* _WORK TASK_: Before you return the entries below, strip out the pictures and keep all else exact.

##### DATA FOR REVIEW #####

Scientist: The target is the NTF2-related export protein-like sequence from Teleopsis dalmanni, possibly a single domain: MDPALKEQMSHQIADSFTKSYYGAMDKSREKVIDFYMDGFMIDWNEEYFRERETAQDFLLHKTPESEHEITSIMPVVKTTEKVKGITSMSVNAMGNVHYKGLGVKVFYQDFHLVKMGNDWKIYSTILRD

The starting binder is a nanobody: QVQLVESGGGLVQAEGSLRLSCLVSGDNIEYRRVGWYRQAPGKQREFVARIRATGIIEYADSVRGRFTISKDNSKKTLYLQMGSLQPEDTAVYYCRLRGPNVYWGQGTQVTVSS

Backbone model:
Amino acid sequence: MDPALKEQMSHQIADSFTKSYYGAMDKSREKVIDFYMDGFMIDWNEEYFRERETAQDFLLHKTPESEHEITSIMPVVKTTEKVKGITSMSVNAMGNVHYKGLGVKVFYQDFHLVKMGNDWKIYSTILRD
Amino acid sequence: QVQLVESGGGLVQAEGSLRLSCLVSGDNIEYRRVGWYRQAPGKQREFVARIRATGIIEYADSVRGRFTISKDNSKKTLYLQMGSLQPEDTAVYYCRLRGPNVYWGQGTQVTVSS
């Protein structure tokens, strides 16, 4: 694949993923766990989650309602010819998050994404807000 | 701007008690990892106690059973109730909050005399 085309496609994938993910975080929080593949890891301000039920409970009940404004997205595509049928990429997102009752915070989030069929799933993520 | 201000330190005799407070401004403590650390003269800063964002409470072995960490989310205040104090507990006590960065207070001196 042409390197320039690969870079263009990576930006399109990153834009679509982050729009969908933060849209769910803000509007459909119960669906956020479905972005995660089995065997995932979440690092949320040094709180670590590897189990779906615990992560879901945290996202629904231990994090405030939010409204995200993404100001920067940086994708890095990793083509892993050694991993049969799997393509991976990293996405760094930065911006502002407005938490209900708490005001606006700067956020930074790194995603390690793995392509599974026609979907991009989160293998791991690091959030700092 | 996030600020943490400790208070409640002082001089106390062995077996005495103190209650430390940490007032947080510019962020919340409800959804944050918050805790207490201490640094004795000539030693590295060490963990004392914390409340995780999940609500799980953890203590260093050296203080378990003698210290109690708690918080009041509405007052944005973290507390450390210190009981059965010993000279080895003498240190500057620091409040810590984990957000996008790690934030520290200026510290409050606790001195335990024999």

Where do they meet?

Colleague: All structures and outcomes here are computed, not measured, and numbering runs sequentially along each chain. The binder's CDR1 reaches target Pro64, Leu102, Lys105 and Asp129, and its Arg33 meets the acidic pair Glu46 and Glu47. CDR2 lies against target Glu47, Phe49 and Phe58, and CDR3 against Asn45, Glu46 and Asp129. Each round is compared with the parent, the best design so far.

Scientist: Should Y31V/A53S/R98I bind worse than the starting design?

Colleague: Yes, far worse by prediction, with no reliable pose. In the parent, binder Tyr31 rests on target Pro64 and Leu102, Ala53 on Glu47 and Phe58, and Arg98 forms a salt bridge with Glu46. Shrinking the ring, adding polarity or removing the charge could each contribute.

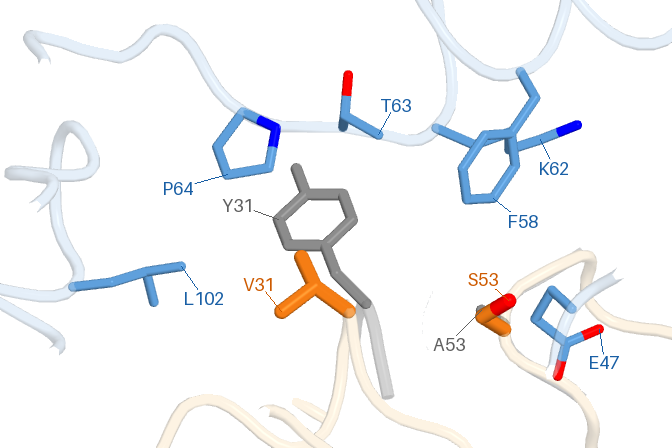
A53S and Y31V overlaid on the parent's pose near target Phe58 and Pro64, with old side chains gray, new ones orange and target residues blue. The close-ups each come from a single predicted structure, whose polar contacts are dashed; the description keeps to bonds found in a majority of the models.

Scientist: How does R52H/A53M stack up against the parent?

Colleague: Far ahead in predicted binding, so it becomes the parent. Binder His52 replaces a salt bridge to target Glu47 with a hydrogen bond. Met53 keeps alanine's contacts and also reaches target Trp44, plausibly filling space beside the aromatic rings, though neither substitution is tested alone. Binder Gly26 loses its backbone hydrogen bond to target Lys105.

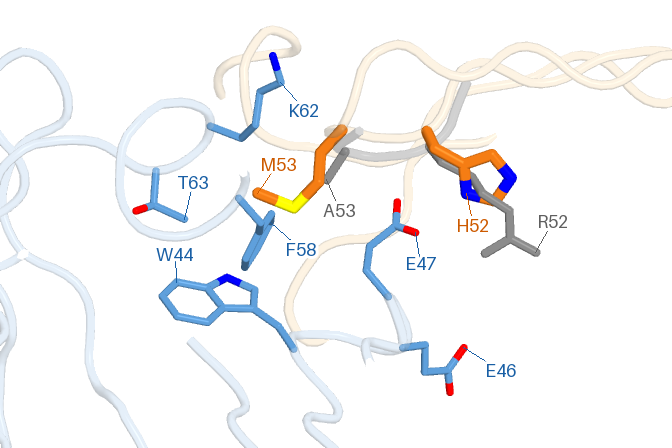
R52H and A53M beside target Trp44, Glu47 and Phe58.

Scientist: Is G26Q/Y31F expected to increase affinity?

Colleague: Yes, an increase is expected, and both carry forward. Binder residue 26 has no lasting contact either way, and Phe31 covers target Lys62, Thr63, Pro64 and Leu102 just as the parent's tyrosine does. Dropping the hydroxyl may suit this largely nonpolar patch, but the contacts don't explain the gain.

#####

* _RESPONSE_:
Scientist: The target is the NTF2-related export protein-like sequence from Teleopsis dalmanni, possibly a single domain: MDPALKEQMSHQIADSFTKSYYGAMDKSREKVIDFYMDGFMIDWNEEYFRERETAQDFLLHKTPESEHEITSIMPVVKTTEKVKGITSMSVNAMGNVHYKGLGVKVFYQDFHLVKMGNDWKIYSTILRD

The starting binder is a nanobody: QVQLVESGGGLVQAEGSLRLSCLVSGDNIEYRRVGWYRQAPGKQREFVARIRATGIIEYADSVRGRFTISKDNSKKTLYLQMGSLQPEDTAVYYCRLRGPNVYWGQGTQVTVSS

Backbone model:
Amino acid sequence: MDPALKEQMSHQIADSFTKSYYGAMDKSREKVIDFYMDGFMIDWNEEYFRERETAQDFLLHKTPESEHEITSIMPVVKTTEKVKGITSMSVNAMGNVHYKGLGVKVFYQDFHLVKMGNDWKIYSTILRD
Amino acid sequence: QVQLVESGGGLVQAEGSLRLSCLVSGDNIEYRRVGWYRQAPGKQREFVARIRATGIIEYADSVRGRFTISKDNSKKTLYLQMGSLQPEDTAVYYCRLRGPNVYWGQGTQVTVSS
């Protein structure tokens, strides 16, 4: 694949993923766990989650309602010819998050994404807000 | 701007008690990892106690059973109730909050005399 085309496609994938993910975080929080593949890891301000039920409970009940404004997205595509049928990429997102009752915070989030069929799933993520 | 201000330190005799407070401004403590650390003269800063964002409470072995960490989310205040104090507990006590960065207070001196 042409390197320039690969870079263009990576930006399109990153834009679509982050729009969908933060849209769910803000509007459909119960669906956020479905972005995660089995065997995932979440690092949320040094709180670590590897189990779906615990992560879901945290996202629904231990994090405030939010409204995200993404100001920067940086994708890095990793083509892993050694991993049969799997393509991976990293996405760094930065911006502002407005938490209900708490005001606006700067956020930074790194995603390690793995392509599974026609979907991009989160293998791991690091959030700092 | 996030600020943490400790208070409640002082001089106390062995077996005495103190209650430390940490007032947080510019962020919340409800959804944050918050805790207490201490640094004795000539030693590295060490963990004392914390409340995780999940609500799980953890203590260093050296203080378990003698210290109690708690918080009041509405007052944005973290507390450390210190009981059965010993000279080895003498240190500057620091409040810590984990957000996008790690934030520290200026510290409050606790001195335990024999």

Where do they meet?

Colleague: All structures and outcomes here are computed, not measured, and numbering runs sequentially along each chain. The binder's CDR1 reaches target Pro64, Leu102, Lys105 and Asp129, and its Arg33 meets the acidic pair Glu46 and Glu47. CDR2 lies against target Glu47, Phe49 and Phe58, and CDR3 against Asn45, Glu46 and Asp129. Each round is compared with the parent, the best design so far.

Scientist: Should Y31V/A53S/R98I bind worse than the starting design?

Colleague: Yes, far worse by prediction, with no reliable pose. In the parent, binder Tyr31 rests on target Pro64 and Leu102, Ala53 on Glu47 and Phe58, and Arg98 forms a salt bridge with Glu46. Shrinking the ring, adding polarity or removing the charge could each contribute.

A53S and Y31V overlaid on the parent's pose near target Phe58 and Pro64, with old side chains gray, new ones orange and target residues blue. The close-ups each come from a single predicted structure, whose polar contacts are dashed; the description keeps to bonds found in a majority of the models.

Scientist: How does R52H/A53M stack up against the parent?

Colleague: Far ahead in predicted binding, so it becomes the parent. Binder His52 replaces a salt bridge to target Glu47 with a hydrogen bond. Met53 keeps alanine's contacts and also reaches target Trp44, plausibly filling space beside the aromatic rings, though neither substitution is tested alone. Binder Gly26 loses its backbone hydrogen bond to target Lys105.

R52H and A53M beside target Trp44, Glu47 and Phe58.

Scientist: Is G26Q/Y31F expected to increase affinity?

Colleague: Yes, an increase is expected, and both carry forward. Binder residue 26 has no lasting contact either way, and Phe31 covers target Lys62, Thr63, Pro64 and Leu102 just as the parent's tyrosine does. Dropping the hydroxyl may suit this largely nonpolar patch, but the contacts don't explain the gain.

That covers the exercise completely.